One of the earliest evaluations during the Modification I phase included ground validation of the distributed electric propulsion high-lift system, in 2015. The Leading Edge Asynchronous Propeller Technology testing, or LEAPTech, performed this validation on the Rogers Dry Lakebed at Edwards Air Force Base in California. The project was a collaboration between NASA and California companies Empirical Systems Aerospace of San Luis Obispo, and Joby Aviation of Santa Cruz.
An experimental electric wing, named the Hybrid Electric Integrated Systems Testbed, or HEIST, was hoisted atop a heavily modified big rig, which drove at speeds close to 80 mph to simulate the effects of a wind tunnel. The wing was outfitted with 18 electric motors and propellers, which ran simultaneously during the lakebed runs.
The tests showed that the motors produced a total of 300 horsepower. It validated that the airflow from the distributed 18 motors generated more than double the lift of the unblown wing.
Tecnam Data Collection
In 2015, NASA pilots and engineers also performed test flights of a production-instrumented Tecnam P2006T in the skies above and around Edwards Air Force Base. The purpose of the flights was to collect data, such as lift, drag, cruise efficiency, energy usage and ride quality.
The X-57 is a P2006T integrated with an electric propulsion system, which will be flown to gather data from similar flights. The two sets of data will be analyzed and compared, helping NASA’s X-57 team to meet its design driver of validating the ability of distributed electric propulsion to improve efficiency.
The project’s second phase includes several milestones for X-57. In addition to continued systems testing and validation, Mod II marked the beginning of physical integration of X-57 itself into its earliest stage as an electric aircraft.

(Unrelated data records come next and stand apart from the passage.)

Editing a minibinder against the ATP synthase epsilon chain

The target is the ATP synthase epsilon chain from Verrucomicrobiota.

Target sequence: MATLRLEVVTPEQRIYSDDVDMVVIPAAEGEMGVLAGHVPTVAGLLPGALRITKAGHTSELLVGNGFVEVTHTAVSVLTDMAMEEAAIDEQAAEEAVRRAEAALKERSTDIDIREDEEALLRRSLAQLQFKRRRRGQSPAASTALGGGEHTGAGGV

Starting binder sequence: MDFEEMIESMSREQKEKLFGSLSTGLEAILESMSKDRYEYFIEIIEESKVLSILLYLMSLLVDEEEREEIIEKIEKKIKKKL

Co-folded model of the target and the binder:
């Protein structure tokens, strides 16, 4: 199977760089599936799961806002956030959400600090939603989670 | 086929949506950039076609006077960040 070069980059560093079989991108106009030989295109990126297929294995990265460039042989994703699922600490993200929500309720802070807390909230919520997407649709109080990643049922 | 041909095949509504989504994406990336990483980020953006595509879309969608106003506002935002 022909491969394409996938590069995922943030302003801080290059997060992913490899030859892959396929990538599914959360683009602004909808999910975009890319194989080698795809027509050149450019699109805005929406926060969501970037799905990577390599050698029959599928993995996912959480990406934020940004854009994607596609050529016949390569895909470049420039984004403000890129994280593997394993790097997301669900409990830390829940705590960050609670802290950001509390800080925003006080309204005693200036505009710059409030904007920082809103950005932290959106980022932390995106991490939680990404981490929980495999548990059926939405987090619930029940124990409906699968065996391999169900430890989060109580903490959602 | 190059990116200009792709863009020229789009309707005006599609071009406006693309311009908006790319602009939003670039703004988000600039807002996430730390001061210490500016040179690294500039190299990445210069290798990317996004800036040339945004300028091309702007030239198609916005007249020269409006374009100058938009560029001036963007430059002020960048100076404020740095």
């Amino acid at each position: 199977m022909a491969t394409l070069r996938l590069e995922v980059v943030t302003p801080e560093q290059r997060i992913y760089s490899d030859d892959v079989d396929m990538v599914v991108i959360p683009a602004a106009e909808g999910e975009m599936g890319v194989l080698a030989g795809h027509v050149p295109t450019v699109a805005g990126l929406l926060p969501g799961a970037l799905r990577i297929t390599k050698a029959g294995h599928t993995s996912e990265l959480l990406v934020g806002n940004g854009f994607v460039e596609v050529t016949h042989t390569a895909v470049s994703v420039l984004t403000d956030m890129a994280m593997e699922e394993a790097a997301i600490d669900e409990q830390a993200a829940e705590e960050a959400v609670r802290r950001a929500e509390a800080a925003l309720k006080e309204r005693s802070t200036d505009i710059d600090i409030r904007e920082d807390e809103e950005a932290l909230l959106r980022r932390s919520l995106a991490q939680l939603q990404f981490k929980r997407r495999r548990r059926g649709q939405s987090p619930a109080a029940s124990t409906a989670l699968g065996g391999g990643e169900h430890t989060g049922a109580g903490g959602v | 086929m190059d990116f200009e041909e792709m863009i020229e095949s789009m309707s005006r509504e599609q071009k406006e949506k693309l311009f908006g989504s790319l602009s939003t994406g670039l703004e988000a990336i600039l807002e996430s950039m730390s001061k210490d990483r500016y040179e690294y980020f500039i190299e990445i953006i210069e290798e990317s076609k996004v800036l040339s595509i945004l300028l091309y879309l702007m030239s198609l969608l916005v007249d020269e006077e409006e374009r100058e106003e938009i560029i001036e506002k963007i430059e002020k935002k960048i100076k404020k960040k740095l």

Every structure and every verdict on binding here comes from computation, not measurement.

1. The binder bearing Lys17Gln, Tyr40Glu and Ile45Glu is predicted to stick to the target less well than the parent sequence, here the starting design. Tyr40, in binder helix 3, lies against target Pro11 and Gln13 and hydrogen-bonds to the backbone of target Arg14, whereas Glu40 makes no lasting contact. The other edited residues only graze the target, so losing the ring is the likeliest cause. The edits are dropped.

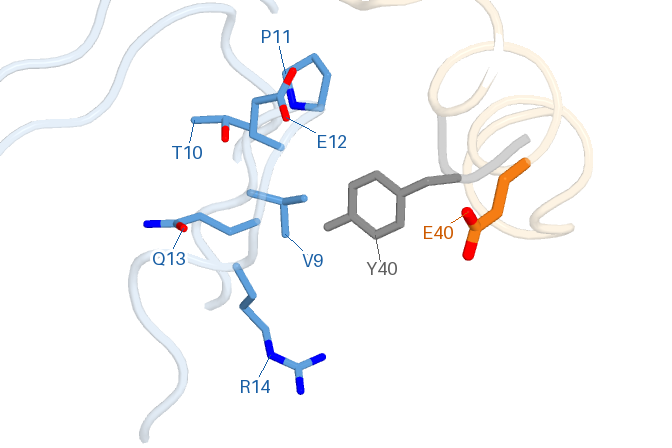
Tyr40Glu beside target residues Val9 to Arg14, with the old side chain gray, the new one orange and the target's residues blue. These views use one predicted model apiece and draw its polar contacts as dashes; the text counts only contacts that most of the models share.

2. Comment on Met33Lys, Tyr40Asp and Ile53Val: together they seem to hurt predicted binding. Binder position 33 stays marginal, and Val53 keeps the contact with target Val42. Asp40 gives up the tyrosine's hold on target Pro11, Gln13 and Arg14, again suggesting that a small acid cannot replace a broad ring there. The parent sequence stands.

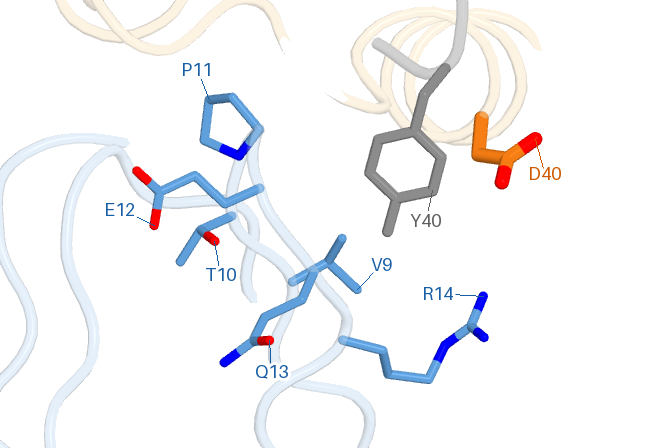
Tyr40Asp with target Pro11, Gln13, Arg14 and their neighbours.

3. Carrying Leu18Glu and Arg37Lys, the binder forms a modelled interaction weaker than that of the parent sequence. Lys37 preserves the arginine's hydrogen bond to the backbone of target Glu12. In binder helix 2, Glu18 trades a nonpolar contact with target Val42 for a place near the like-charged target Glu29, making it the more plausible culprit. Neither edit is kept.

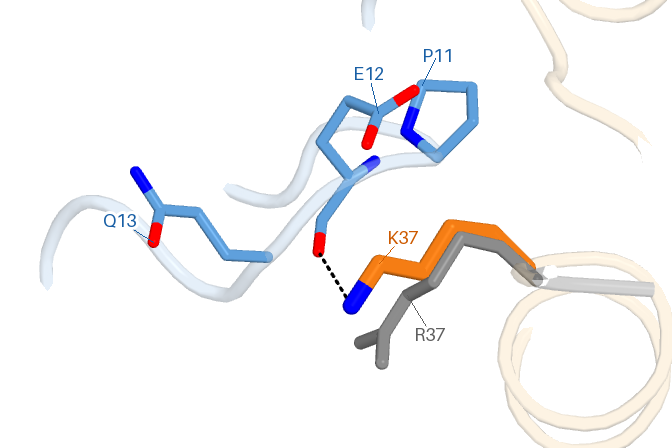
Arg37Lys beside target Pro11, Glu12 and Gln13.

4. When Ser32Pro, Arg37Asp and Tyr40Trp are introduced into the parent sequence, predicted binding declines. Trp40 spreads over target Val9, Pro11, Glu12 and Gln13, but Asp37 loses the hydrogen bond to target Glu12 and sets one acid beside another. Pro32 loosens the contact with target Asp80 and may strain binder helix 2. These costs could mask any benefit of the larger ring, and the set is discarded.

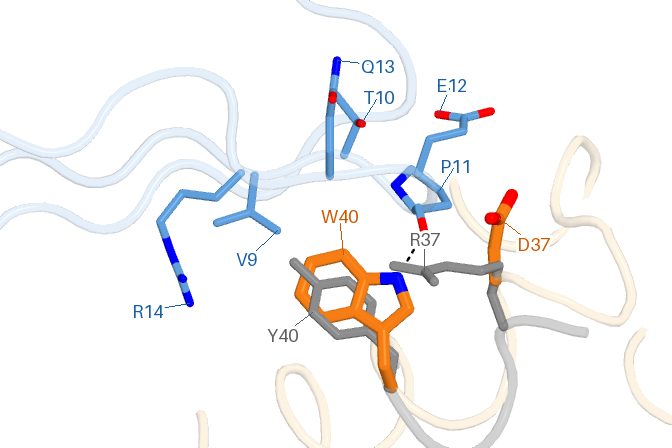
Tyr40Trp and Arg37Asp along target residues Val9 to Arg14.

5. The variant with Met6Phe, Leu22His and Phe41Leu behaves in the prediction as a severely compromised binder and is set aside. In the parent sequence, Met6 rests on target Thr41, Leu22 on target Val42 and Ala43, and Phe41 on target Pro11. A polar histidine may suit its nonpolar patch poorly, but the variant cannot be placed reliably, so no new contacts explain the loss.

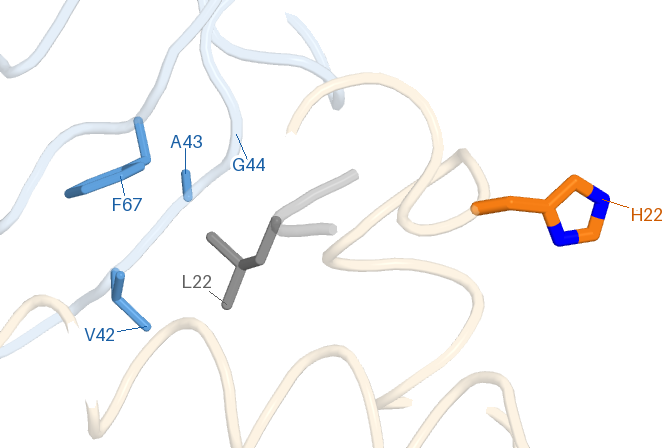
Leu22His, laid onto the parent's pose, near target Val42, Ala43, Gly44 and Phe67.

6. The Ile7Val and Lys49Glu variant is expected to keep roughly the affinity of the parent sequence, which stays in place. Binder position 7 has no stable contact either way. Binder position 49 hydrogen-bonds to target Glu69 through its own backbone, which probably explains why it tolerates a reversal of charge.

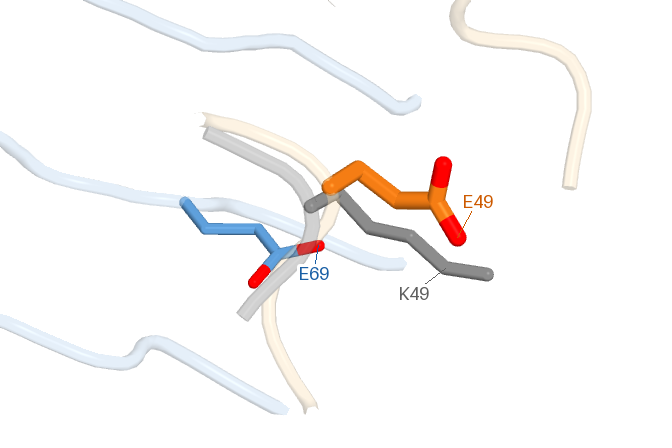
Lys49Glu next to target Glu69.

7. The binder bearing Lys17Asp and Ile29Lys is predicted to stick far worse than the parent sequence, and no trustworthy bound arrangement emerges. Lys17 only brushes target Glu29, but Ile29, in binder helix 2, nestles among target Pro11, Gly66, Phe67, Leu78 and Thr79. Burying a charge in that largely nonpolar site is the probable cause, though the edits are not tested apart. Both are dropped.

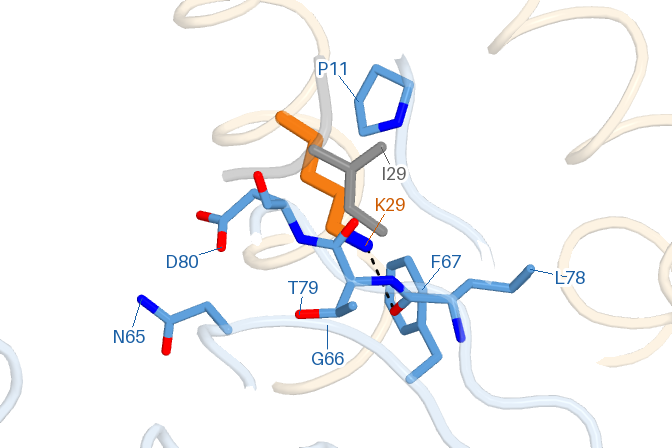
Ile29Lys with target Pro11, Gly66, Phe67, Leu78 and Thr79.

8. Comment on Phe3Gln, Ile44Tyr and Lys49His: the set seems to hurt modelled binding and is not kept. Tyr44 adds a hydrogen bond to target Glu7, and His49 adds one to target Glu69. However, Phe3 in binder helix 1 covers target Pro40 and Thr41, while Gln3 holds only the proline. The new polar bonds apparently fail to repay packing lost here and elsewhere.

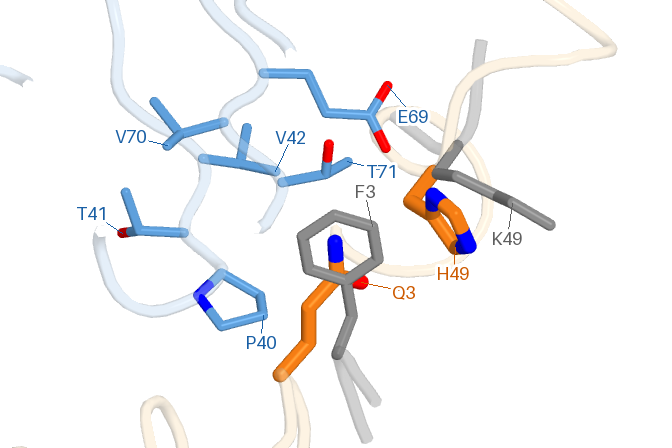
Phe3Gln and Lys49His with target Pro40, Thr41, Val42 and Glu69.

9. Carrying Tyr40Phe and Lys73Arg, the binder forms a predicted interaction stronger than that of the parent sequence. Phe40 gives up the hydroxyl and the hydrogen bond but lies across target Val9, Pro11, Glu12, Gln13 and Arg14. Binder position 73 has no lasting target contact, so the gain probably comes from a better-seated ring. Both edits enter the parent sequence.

Battery Redesign and Validation
As an all-electric experimental aircraft, X-57 will be powered through the use of lithium ion battery systems. In order to implement these systems as safely as possible, NASA first had to validate that the batteries could safely power an entire flight profile, and demonstrate the system’s ability to isolate any rapid temperature increase to prevent it from spreading, and escalating into a fire – an event known as a “thermal runaway”.
NASA engineers achieved this milestone following a system redesign in 2017, allowing the batteries to be fabricated, and ensuring a safe environment for the test program. The successful battery redesign was shared publicly, providing an immediate benefit to the industry as a result of the research.
Pilots and engineers developed and began flying an X-57 simulator at NASA’s Armstrong Flight Research Center in California, designed to feature the specifications of the electric propulsion system. The interactive simulator began preparing pilots for X-57’s future flight-testing phase.
Flight control engineers and technicians at NASA Armstrong developed the simulator to provide a virtual flight experience based on what the X-plane itself will actually feel like when it’s in the air. The system helps familiarize pilots with the system and makes them more adept with reaction times and maneuvers.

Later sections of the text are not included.